Почему-то он был уверен в том, что всех, кого забирали, — расстреливают; ведь они исчезают, а полное исчезновение возможно только в смерти. Тот неизвестный солдатик специальной службы, что выстрелит ему в затылок, лишь завершит начатое не им. К воображаемому солдатику он не чувствовал ничего. Не было даже страха перед ним. Служба. Отслужит — и домой, обзаведется женой, детьми, хозяйством. Туда, как говорят, отбирают людей прежде всего исполнительных, а человек исполнительный — в других обстоятельствах хороший семьянин.
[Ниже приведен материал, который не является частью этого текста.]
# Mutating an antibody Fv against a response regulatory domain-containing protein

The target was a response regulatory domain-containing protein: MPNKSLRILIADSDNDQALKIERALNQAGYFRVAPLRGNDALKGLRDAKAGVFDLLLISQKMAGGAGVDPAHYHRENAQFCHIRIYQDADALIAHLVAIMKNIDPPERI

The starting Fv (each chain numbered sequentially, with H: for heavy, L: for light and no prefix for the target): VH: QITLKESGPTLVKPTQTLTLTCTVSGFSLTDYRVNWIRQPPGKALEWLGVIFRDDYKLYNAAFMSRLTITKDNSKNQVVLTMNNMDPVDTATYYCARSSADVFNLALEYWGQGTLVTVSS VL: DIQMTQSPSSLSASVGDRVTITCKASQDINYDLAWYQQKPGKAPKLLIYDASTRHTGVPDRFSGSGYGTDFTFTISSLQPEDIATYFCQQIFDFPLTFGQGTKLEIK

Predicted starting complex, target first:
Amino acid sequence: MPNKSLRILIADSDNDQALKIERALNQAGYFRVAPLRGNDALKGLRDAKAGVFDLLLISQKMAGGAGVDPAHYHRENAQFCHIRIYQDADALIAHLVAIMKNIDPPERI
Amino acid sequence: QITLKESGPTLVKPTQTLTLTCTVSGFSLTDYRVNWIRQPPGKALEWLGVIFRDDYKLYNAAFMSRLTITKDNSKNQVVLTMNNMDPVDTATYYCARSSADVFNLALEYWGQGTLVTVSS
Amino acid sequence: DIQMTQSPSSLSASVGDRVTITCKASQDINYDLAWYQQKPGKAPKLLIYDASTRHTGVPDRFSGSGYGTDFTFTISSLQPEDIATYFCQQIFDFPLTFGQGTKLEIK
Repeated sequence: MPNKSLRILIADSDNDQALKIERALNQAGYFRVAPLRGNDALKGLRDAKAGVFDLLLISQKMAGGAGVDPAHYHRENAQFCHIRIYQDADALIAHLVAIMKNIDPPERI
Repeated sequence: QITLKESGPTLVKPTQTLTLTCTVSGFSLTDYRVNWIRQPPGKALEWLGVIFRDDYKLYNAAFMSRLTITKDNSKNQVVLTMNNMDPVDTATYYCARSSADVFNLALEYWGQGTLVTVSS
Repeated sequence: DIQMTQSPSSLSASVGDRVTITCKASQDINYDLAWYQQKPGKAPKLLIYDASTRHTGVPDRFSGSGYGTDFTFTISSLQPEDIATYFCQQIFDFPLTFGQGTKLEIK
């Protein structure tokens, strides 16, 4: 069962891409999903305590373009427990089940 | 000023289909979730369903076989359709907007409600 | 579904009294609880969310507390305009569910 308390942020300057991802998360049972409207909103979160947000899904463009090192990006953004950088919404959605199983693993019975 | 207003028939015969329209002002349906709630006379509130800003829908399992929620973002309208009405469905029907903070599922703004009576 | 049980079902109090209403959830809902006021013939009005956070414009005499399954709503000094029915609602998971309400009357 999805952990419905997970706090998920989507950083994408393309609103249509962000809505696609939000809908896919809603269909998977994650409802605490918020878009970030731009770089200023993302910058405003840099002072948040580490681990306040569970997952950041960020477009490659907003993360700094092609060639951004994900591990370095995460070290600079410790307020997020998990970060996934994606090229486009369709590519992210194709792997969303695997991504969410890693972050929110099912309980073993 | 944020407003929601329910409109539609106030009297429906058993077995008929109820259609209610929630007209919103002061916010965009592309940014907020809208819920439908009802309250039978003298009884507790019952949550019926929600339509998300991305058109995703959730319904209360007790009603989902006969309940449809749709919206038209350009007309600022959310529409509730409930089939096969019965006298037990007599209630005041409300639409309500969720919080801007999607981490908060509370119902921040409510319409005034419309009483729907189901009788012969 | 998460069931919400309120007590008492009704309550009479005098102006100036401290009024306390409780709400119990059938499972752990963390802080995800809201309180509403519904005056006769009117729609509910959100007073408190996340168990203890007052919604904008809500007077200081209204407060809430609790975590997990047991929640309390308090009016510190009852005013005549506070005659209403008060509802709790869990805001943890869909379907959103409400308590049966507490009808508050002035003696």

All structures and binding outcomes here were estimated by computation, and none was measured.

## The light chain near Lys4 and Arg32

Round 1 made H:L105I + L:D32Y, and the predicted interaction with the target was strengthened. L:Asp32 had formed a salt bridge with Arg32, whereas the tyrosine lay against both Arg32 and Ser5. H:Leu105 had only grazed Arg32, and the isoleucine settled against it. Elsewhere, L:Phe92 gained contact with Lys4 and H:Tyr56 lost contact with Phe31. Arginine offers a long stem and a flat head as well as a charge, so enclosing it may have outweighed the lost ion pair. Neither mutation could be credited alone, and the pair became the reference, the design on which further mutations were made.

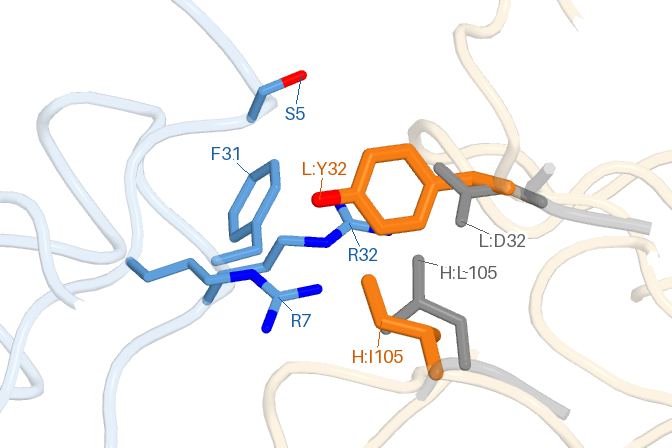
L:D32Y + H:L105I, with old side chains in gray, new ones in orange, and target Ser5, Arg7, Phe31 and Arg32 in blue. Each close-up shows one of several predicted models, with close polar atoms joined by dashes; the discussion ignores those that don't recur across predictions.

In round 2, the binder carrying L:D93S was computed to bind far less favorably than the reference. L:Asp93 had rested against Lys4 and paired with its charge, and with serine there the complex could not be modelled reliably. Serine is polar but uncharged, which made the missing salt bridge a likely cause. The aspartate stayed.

Солдатик ни при чем — часы завела Ира.
В какой-то старой книге Бутов прочитал: «Нет подлее предательства, чем если предаешь любимого».
Так разве Ира любила?
Однокурсники называли ее — «королевственная девчонка».
Он стоял спиной к Ире, но воображению она виделась яснее и реальнее, чем когда-либо прежде.
Его вдруг охватило сумасшедшее и подлое желание — что оно было именно сумасшедшим и подлым, Бутов разобрался не сразу, — унизить ее, отомстить.
Тут было и просто плотское влечение.
И еще он чувствовал право на нее, потому что она его так властно притянула к себе — там, в консерватории; казалось — на всю жизнь.
И право на нее, оттого что «вся жизнь» непременно окончится нынешней ночью; уже выписывается где-то ордер — это он знал. Окончится только потому, что она крикнула: «ты должен разоружиться» — и указала всем: вот враг, — навела на него неподвижный взгляд Серого. Те несколько шагов, пока Бутов шел к Ире, все это соединилось в одно — сильнее воли и сознания.
Ира стояла молча. Она попыталась что-то сказать, но не смогла: губы дрожали, голос не слушался. Она стояла со сведенными плечами и опущенными руками. Он резким движением сорвал с нее кофточку; пуговки оторвались и с дробным стуком упали на пол; словно налетел и пронесся мимо мгновенный град. Рванул рубашку так, что бретельки порвались и соскользнули с плеч, положил руки на смуглые груди с бледно-розовыми сосками и сжал.
Ему вдруг резко как-то, словно толчок в сердце, вспомнилось: Р. говорил, что человек и нелюдь отделяются одной мерой — способен ли ты ради справедливости выдержать пытки, голод, и способен ли сам пытать.